TASK PROMPT:
From the material below, tally every line containing "MKIYVGCALTHASEEFKRAVDILKIALREDGHFVFDFLGLVAGTAEDVYVWDIHNCVAKCDVFIALVDHPSTGLGYELSTAVEKNGKPTLALAQTNALVTRLVLGINEPCYTFARYETLEEIPLLVKQFIAGKV"; reply with the total only.
=== Section Start ===
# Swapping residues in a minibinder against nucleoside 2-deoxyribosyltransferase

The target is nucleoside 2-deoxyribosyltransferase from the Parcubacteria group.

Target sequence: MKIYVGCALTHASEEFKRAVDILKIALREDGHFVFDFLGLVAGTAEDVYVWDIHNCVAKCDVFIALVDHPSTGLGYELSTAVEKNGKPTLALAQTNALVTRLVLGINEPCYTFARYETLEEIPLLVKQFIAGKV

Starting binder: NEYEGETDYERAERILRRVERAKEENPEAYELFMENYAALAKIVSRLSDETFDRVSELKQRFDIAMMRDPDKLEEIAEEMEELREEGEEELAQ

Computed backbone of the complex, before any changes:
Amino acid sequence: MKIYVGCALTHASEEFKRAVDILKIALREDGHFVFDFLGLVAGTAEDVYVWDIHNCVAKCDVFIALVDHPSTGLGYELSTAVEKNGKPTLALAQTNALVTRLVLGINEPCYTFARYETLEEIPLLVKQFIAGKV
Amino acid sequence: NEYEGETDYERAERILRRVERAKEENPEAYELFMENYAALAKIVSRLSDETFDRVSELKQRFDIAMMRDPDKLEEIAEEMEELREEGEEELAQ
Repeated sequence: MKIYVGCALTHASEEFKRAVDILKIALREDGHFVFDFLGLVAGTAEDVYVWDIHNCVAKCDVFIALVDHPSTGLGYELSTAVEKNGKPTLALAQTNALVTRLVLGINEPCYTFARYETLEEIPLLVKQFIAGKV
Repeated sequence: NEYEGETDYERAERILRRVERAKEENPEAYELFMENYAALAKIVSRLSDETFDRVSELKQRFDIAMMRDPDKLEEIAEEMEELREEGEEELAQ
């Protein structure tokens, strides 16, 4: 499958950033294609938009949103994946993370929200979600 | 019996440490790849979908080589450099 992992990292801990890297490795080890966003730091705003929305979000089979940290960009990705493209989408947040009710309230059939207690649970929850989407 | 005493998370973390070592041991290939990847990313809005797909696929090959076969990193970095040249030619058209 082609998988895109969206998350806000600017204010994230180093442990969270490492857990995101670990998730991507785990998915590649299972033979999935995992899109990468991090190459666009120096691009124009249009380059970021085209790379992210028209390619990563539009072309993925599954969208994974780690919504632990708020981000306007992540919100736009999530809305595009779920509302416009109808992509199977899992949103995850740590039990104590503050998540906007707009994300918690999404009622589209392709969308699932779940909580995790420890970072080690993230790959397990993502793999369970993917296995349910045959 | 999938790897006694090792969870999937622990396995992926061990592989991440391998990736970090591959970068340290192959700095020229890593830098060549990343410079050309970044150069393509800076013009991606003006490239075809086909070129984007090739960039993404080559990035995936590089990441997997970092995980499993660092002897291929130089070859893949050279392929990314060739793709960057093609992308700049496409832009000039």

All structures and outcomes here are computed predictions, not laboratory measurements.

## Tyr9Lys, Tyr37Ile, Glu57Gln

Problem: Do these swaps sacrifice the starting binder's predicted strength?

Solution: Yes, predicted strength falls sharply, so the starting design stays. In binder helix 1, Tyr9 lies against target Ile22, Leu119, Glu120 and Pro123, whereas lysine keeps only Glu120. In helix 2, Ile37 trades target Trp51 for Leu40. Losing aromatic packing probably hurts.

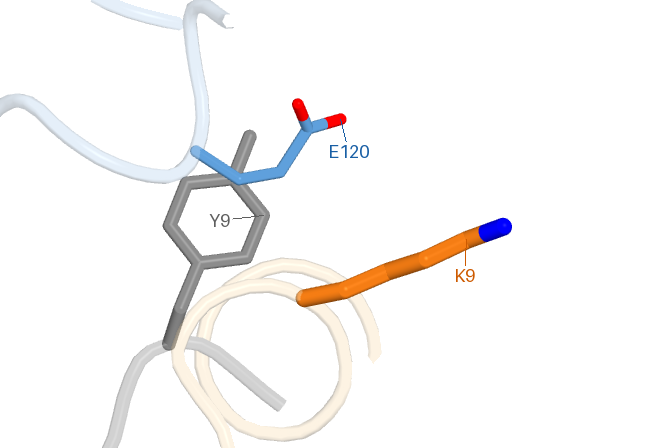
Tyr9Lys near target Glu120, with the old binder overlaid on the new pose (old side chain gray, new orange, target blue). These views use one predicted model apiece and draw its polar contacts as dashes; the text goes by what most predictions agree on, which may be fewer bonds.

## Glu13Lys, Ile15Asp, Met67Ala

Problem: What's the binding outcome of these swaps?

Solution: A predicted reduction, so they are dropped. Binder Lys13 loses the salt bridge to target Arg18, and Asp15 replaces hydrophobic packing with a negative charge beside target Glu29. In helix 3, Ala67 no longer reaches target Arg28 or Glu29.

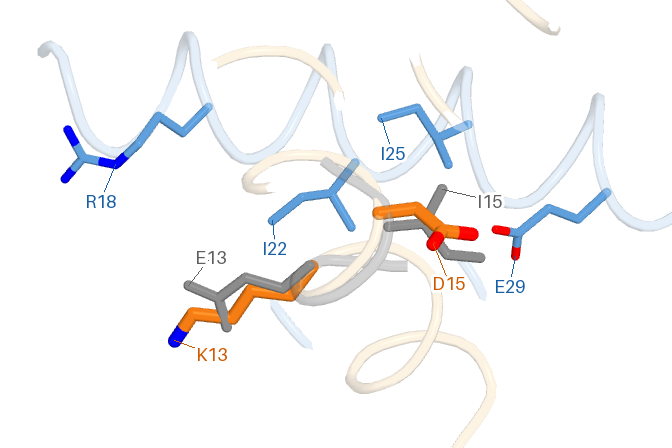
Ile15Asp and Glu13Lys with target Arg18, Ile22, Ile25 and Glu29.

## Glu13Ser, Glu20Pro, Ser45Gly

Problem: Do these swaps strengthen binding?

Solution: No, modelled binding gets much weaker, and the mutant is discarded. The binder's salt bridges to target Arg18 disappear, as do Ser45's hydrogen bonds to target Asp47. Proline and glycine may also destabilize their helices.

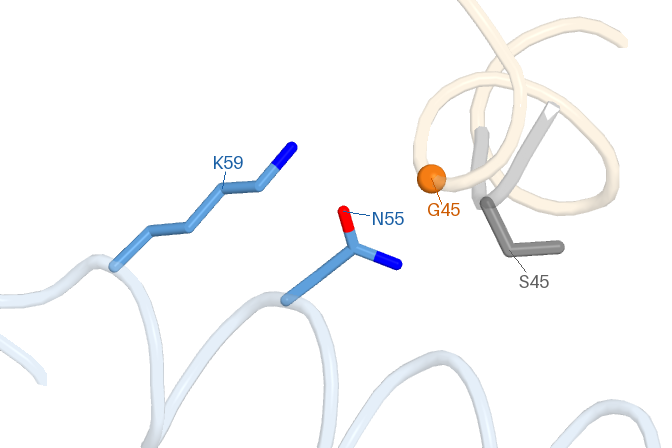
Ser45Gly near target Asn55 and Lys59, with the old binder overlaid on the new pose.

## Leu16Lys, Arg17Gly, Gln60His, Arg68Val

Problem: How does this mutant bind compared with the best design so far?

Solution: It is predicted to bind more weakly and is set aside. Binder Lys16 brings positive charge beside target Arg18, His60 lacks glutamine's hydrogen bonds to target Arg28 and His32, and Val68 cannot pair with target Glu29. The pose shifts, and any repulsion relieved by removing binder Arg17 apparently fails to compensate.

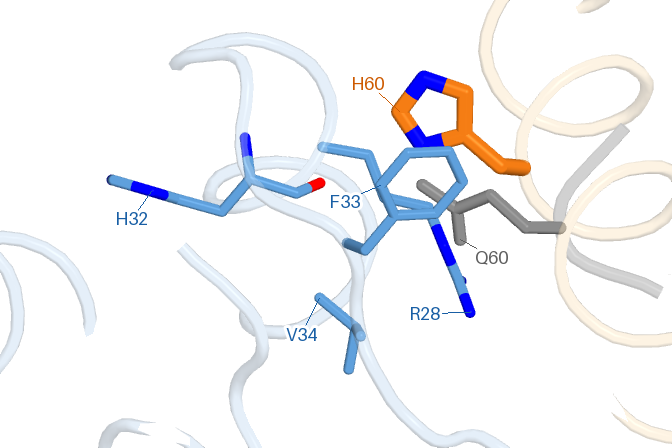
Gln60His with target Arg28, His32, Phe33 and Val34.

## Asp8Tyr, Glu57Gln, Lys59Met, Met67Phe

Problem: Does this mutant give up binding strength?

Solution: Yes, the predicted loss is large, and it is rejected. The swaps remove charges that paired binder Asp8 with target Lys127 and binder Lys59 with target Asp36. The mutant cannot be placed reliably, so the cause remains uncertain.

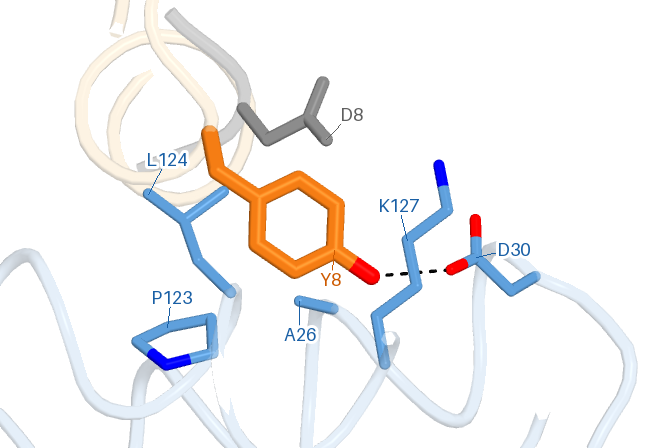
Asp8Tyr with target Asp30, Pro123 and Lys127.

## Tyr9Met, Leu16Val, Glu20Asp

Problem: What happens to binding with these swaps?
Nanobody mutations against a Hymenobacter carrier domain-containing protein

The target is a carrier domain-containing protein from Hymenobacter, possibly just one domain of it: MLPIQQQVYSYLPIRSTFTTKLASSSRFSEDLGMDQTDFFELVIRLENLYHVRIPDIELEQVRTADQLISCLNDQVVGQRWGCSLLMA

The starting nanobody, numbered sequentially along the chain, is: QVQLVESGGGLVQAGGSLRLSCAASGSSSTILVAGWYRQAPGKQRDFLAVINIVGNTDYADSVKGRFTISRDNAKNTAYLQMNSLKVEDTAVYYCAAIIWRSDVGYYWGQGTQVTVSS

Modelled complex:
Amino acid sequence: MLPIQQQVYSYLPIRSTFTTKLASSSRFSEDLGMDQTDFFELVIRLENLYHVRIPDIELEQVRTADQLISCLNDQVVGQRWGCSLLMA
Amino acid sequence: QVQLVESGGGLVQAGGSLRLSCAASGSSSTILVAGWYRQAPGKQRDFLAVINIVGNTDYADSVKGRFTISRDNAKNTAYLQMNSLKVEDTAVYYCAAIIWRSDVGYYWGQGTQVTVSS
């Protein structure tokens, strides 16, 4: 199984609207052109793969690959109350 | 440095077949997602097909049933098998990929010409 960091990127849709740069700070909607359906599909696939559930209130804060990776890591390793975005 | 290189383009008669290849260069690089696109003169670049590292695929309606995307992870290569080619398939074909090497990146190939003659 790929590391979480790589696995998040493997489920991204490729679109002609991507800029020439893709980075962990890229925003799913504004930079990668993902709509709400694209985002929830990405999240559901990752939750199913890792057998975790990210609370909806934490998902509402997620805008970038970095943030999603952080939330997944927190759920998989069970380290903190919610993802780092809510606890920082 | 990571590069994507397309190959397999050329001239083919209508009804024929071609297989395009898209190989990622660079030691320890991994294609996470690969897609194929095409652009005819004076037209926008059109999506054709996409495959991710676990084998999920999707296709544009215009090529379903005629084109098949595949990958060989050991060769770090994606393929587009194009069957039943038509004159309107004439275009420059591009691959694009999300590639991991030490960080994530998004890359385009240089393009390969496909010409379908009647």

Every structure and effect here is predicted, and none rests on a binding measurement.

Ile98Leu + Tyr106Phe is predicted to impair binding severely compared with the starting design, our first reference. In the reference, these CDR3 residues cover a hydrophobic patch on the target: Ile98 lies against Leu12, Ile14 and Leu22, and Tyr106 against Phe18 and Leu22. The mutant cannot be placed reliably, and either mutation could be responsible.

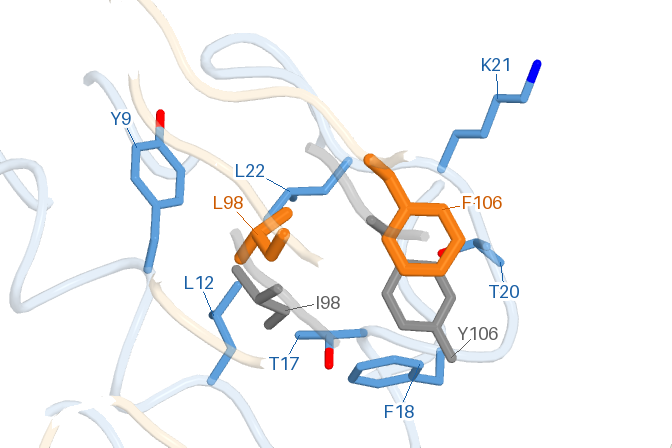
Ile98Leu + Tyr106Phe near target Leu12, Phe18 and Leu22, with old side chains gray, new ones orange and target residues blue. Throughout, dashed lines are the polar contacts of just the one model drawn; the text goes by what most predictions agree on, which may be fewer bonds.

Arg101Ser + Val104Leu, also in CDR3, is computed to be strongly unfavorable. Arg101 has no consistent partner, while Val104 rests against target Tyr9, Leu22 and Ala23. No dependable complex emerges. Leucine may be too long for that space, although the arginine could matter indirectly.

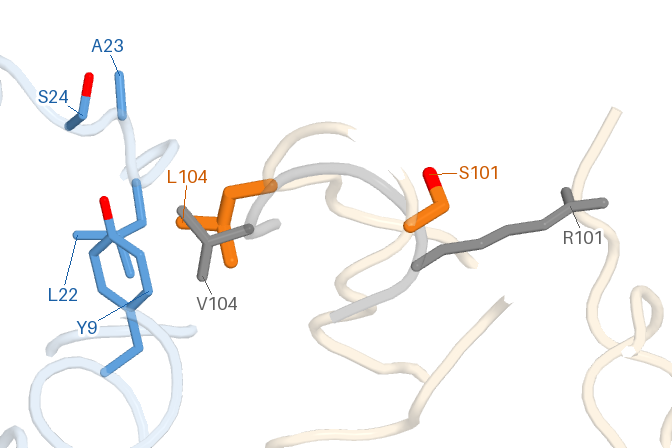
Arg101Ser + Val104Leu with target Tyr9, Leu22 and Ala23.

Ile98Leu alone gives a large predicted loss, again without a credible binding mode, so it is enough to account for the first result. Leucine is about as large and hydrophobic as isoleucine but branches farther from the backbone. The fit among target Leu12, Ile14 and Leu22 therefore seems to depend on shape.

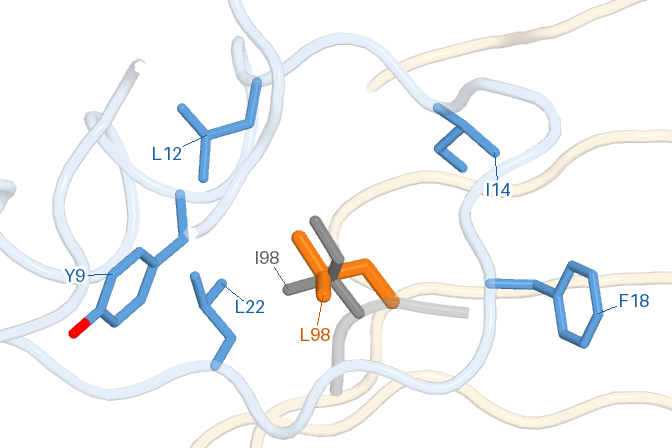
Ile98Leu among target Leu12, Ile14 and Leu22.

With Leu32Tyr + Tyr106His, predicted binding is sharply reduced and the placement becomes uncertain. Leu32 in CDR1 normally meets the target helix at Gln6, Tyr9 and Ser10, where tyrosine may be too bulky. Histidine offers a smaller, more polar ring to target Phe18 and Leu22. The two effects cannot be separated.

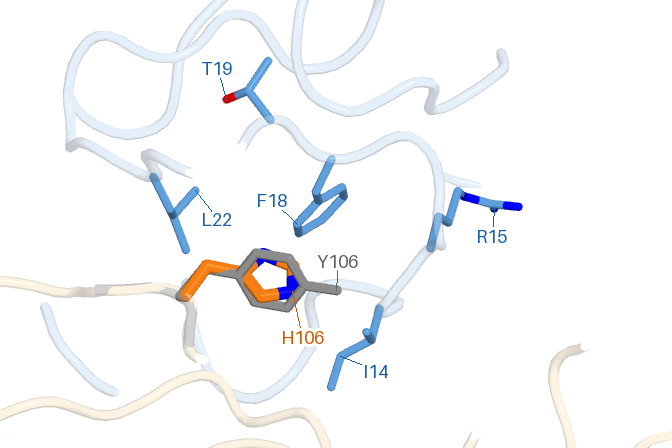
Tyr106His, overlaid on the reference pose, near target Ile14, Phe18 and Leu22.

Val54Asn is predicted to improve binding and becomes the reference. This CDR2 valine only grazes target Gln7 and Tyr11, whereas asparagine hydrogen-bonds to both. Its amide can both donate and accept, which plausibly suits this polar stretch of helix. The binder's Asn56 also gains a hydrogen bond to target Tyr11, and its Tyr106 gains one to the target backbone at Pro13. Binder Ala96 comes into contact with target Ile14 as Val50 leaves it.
=== Section End ===
REPLY:
3